Rep. Linda Ichiyama (D, Fort Shafter Flats-Salt Lake-Pearl Harbor) said the bill leaves counties to deal with subsequent issues of increased traffic, parking, emergency response, demands on the infrastructure and other issues.
“Our Honolulu Council said this is not the right way for them to deal with ADUs,” Ichiyama said. “They said that very loud and clear.”
The bill survived a failed attempt by Rep. Gene Ward (R, Hawai‘i Kai-Kalama Valley) to defer it to next year and, instead, now goes to Green.
The 25-member Senate passed all of the bills it considered on Wednesday, with one squeaking by on a 13-12 vote.

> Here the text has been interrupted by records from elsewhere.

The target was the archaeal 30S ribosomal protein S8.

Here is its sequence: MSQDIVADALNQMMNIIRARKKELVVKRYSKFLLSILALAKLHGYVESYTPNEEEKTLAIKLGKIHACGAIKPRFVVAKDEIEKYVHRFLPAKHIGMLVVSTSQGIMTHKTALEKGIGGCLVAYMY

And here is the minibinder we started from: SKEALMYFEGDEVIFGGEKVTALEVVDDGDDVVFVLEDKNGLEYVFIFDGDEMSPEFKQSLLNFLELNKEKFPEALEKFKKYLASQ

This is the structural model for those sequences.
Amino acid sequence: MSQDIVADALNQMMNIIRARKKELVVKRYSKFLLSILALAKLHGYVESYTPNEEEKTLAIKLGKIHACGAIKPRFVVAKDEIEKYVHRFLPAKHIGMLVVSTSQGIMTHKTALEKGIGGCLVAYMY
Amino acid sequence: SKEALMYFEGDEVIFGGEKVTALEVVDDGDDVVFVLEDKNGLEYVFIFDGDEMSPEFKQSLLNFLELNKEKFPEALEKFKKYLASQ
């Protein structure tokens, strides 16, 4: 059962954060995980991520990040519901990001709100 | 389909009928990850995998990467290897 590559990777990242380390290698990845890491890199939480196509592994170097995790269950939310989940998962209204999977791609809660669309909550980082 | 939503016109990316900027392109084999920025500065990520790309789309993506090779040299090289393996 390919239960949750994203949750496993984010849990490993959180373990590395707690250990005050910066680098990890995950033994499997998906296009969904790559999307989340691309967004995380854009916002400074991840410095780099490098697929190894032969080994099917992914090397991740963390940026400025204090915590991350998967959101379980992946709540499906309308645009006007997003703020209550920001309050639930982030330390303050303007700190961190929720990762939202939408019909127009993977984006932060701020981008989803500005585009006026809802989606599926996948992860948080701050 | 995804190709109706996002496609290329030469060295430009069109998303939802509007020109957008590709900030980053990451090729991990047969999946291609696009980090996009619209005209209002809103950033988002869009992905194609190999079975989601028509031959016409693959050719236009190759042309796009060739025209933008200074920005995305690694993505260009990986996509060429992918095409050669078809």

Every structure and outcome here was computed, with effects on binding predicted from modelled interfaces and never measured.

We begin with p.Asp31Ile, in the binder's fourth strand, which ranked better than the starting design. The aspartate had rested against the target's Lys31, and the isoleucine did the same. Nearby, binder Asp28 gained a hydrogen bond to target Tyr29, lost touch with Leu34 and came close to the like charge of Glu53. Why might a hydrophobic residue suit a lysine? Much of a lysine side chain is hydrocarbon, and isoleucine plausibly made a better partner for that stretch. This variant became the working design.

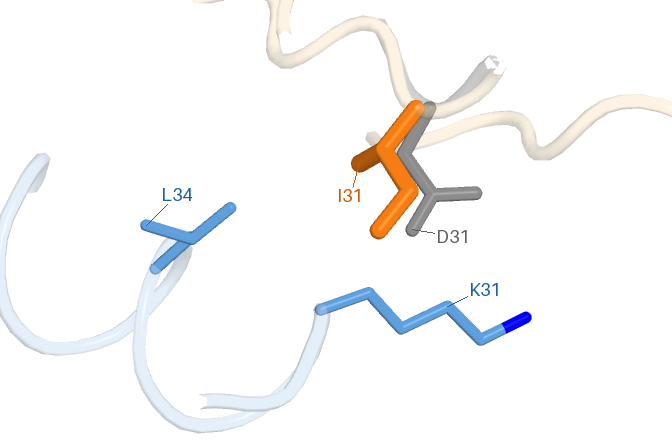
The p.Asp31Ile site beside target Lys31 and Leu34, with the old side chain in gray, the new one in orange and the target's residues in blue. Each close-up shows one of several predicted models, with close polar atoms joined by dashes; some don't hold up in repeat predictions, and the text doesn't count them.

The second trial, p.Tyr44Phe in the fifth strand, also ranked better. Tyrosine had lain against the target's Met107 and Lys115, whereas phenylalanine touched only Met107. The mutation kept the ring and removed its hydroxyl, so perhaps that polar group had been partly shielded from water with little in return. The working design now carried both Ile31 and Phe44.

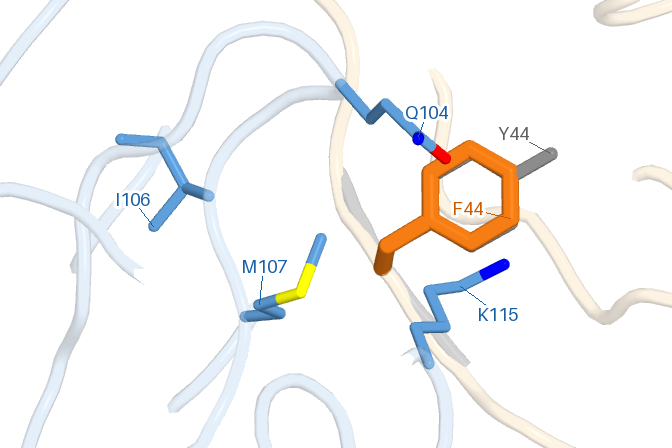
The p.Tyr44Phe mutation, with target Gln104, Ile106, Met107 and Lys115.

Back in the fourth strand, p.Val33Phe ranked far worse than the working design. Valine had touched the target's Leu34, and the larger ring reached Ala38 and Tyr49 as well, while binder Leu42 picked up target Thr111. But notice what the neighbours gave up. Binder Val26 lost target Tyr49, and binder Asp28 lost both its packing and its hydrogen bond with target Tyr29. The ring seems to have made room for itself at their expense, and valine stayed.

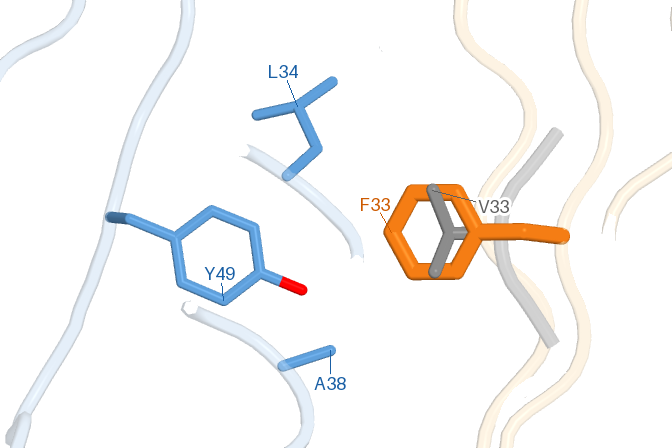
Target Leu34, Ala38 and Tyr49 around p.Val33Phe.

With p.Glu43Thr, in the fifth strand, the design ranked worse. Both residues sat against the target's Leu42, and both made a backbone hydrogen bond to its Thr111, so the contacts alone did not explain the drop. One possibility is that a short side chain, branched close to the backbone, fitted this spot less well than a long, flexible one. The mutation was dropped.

SB 2342 mandates changes to Hawai‘i motor vehicle insurance coverage, including a provision that doubles minimum liability coverage required to $40,000 per person and $80,000 per accident.
Sen. Brandon Elefante (D, Aiea-Pacific Palisades-Pearl City) led off the dissent by saying that — even though minimum liability coverage requirements in Hawai‘i haven’t risen in 25 years — now isn’t the time for an increase, which will raise rates.
“At a time in which cost-of-living elements are increasing, insurance prices are going up and other costs are increasing, it would be difficult for me to support a bill that would cause a substantial potential increase to ratepayers,” he told colleagues.
Elefante also said he is concerned that more costly insurance will prompt more drivers to go without coverage, which is illegal.
Sen. Angus McKelvey (D, West Maui-Maalaea-South Maui) noted that the bill has merits but said the net effect in his view would be negative, with more uninsured motorists on Hawai‘i roads.
Sen. Karl Rhoads (D, Nuuanu-Downtown-Iwilei) encouraged colleagues to vote for SB 2342 in part because damage expenses in cases still will exceed even increased coverage.
Rhoads said that, “$40,000 just doesn’t go very far these days, especially considering that medical expenses … have increased at a much higher rate of inflation than regular inflation. So we’re well past time to have a higher coverage minimum to protect those who are injured by the negligence of others.”
Both the House and Senate unanimously approved a more lighthearted bill that designates the shaka as the official gesture of the state.
To recognize SB 3312, dubbed the “shaka bill,” the Senate adjourned its floor session Wednesday with members standing and giving the famous thumb-and-pinkie wave.
“I officially move,” Sen. Glenn Wakai (D, Kalihi-Salt Lake-Pearl Harbor) said as majority floor leader, “that the Senate stand adjourned until 10:30 on Friday May 3rd … and adjourn with a moment of shaka.”
The last day of this year’s legislative session is Friday, and lawmakers have a few more bills to vote on then, including one that would add another $300 million to the state’s “rainy day” fund.